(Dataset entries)
+++

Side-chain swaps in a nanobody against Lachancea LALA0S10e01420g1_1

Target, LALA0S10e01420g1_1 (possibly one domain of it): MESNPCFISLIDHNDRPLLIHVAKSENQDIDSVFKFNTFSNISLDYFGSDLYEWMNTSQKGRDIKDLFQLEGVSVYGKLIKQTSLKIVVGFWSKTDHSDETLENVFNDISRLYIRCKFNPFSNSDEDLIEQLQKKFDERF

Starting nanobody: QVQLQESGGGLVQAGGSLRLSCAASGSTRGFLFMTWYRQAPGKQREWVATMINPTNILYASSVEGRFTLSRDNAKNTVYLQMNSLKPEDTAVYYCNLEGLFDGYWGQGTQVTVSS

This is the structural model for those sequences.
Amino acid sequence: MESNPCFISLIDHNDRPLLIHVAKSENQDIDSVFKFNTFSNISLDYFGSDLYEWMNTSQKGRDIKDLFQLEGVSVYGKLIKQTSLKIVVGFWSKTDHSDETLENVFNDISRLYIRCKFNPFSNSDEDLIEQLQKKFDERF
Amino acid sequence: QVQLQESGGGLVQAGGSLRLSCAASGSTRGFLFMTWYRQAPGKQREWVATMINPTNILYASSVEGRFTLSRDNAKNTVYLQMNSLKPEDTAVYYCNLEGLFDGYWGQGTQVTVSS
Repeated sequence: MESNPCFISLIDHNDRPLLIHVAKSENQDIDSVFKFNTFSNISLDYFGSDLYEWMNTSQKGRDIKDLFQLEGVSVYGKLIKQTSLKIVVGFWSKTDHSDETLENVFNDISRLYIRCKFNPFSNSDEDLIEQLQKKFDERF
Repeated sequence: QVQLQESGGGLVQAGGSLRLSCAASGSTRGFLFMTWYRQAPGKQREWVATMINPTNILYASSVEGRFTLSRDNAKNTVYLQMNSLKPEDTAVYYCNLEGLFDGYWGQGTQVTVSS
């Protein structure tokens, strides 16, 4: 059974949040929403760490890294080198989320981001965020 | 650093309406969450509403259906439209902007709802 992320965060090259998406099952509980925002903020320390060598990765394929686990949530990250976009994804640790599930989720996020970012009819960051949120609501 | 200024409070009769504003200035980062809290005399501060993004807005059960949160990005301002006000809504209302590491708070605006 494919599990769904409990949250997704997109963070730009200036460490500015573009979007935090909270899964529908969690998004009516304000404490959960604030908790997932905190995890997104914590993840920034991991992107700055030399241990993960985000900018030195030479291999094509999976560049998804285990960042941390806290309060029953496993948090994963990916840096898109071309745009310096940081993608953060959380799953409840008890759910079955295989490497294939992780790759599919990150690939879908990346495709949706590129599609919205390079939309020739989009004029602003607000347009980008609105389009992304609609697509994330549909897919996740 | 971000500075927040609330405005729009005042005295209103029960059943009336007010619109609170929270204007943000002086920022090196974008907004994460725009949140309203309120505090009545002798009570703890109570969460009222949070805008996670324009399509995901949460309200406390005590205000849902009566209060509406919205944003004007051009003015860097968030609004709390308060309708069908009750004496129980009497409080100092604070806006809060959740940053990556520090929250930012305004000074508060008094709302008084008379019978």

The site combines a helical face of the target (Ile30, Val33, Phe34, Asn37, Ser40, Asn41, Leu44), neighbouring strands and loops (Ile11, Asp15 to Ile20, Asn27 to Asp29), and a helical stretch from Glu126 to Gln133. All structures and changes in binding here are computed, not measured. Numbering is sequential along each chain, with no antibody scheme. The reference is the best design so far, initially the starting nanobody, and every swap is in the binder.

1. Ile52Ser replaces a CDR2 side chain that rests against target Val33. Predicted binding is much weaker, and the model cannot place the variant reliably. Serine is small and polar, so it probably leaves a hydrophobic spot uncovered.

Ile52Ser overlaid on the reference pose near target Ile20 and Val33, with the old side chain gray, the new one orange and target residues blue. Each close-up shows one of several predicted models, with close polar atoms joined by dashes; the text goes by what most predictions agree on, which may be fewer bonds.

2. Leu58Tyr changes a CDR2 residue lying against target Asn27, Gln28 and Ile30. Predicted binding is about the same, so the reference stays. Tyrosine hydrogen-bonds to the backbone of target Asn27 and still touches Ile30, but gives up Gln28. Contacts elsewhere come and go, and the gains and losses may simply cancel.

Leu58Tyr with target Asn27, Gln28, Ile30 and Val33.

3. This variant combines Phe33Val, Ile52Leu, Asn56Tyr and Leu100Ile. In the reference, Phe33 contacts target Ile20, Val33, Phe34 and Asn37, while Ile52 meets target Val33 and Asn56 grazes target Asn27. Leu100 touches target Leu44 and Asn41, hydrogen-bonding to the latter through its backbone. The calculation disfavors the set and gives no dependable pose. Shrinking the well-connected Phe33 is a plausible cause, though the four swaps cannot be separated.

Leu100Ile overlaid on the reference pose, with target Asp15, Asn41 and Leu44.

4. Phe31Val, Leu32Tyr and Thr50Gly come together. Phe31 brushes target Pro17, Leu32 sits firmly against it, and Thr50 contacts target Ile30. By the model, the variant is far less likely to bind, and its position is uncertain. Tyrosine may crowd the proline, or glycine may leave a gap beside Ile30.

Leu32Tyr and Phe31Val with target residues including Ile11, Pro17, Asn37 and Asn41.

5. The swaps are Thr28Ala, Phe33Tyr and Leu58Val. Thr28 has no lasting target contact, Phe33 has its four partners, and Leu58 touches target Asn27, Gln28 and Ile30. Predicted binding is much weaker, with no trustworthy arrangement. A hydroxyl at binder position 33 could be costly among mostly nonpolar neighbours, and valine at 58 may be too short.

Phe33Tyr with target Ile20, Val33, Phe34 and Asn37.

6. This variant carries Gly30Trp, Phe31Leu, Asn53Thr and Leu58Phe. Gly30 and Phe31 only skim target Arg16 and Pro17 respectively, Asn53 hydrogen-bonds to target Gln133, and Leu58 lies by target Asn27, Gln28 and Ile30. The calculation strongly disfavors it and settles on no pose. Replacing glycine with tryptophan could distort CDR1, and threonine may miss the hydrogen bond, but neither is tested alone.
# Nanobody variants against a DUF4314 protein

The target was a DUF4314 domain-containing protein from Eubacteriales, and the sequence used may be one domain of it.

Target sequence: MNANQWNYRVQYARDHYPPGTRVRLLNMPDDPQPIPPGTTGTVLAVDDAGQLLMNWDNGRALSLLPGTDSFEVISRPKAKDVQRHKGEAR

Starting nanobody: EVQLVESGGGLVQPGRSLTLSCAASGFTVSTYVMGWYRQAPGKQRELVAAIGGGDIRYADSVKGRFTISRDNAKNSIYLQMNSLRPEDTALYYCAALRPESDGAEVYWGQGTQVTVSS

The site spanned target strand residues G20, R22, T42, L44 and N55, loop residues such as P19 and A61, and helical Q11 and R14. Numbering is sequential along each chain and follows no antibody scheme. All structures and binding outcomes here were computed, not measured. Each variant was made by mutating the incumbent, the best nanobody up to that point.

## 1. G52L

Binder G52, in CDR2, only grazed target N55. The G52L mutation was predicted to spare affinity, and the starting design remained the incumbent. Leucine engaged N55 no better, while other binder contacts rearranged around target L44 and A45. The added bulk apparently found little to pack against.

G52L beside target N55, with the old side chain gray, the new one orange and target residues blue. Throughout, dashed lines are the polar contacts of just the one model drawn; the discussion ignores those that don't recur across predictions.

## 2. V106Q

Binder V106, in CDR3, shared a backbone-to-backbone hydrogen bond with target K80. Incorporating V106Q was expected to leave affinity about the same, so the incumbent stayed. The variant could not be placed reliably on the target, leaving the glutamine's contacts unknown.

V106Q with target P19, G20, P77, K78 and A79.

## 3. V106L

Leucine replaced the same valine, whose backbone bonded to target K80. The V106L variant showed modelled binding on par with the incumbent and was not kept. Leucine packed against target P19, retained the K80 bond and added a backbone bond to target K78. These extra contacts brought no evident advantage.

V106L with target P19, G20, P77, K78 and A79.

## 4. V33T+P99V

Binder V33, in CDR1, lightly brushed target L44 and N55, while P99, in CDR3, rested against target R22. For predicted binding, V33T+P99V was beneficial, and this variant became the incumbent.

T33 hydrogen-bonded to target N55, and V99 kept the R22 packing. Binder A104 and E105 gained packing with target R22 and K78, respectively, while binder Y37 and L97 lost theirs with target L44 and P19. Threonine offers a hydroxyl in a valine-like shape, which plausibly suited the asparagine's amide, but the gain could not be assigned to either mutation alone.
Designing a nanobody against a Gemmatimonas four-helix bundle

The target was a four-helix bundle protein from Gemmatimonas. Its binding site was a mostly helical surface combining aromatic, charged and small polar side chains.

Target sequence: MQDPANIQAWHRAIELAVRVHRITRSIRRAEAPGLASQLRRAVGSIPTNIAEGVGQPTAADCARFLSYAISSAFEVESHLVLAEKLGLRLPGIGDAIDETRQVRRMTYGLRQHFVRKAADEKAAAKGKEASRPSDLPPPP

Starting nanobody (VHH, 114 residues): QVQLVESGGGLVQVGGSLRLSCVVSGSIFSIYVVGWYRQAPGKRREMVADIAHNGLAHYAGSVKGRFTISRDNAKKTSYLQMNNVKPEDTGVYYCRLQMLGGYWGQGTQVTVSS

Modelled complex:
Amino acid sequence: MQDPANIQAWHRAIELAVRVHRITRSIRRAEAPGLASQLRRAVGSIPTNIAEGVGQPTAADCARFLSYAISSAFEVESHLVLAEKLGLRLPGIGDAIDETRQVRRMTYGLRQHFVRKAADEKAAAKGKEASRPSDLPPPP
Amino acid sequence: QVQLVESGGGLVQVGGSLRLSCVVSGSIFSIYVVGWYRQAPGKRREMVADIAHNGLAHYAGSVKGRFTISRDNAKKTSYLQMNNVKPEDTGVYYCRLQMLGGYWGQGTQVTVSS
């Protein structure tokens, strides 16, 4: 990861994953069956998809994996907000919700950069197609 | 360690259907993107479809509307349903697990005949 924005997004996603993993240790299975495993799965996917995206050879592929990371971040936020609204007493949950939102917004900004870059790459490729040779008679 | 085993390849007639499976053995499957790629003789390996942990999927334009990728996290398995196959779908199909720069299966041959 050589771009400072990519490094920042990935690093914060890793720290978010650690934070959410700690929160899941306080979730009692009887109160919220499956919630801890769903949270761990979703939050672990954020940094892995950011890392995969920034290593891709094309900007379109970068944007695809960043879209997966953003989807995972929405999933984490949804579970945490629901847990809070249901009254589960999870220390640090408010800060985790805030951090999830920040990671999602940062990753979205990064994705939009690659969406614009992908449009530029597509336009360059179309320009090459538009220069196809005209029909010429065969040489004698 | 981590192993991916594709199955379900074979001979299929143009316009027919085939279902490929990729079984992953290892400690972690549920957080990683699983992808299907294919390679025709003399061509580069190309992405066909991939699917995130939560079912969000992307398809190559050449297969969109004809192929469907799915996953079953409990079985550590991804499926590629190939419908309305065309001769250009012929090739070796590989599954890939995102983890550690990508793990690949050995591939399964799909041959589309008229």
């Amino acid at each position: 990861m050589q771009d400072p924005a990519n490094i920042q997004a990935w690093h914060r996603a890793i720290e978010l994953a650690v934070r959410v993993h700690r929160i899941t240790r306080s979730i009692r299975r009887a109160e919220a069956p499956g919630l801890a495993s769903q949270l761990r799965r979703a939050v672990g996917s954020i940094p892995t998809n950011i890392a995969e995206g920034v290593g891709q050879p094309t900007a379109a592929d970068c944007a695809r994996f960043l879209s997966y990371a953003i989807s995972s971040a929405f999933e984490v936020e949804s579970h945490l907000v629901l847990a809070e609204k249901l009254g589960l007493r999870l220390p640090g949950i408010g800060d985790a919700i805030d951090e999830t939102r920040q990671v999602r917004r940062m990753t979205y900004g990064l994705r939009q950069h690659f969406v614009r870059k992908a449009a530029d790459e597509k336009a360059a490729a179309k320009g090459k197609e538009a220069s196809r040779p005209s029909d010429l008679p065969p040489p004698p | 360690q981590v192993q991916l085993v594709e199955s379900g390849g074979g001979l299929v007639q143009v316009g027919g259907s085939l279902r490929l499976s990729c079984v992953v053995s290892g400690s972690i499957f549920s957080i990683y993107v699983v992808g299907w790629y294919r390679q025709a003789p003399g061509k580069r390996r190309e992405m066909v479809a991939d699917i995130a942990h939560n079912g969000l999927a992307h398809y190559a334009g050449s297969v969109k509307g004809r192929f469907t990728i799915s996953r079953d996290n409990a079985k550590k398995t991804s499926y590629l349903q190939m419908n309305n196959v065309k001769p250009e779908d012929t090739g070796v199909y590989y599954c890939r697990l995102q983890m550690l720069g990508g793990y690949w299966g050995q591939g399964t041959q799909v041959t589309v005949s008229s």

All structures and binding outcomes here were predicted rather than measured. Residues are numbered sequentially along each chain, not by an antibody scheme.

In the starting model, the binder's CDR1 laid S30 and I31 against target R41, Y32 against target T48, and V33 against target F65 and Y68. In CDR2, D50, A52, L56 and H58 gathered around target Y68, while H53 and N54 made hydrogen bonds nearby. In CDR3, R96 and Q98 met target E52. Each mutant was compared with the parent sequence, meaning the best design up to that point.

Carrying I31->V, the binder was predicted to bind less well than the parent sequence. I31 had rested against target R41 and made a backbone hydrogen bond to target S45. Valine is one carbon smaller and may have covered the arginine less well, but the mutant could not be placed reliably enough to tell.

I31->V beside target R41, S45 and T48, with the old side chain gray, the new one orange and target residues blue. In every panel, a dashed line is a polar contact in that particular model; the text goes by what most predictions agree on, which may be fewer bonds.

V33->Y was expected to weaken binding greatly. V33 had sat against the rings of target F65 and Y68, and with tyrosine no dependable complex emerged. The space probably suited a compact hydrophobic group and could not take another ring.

+++

■ **THE TASK**:
With the line holding "4. Phe31Val, Leu32Tyr" as the first and the line holding "Leu32Tyr and Phe31Val" as the last, set down that range of the entries above exactly, and nothing else.

■ **REPLY TO THE TASK**:
4. Phe31Val, Leu32Tyr and Thr50Gly come together. Phe31 brushes target Pro17, Leu32 sits firmly against it, and Thr50 contacts target Ile30. By the model, the variant is far less likely to bind, and its position is uncertain. Tyrosine may crowd the proline, or glycine may leave a gap beside Ile30.

Leu32Tyr and Phe31Val with target residues including Ile11, Pro17, Asn37 and Asn41.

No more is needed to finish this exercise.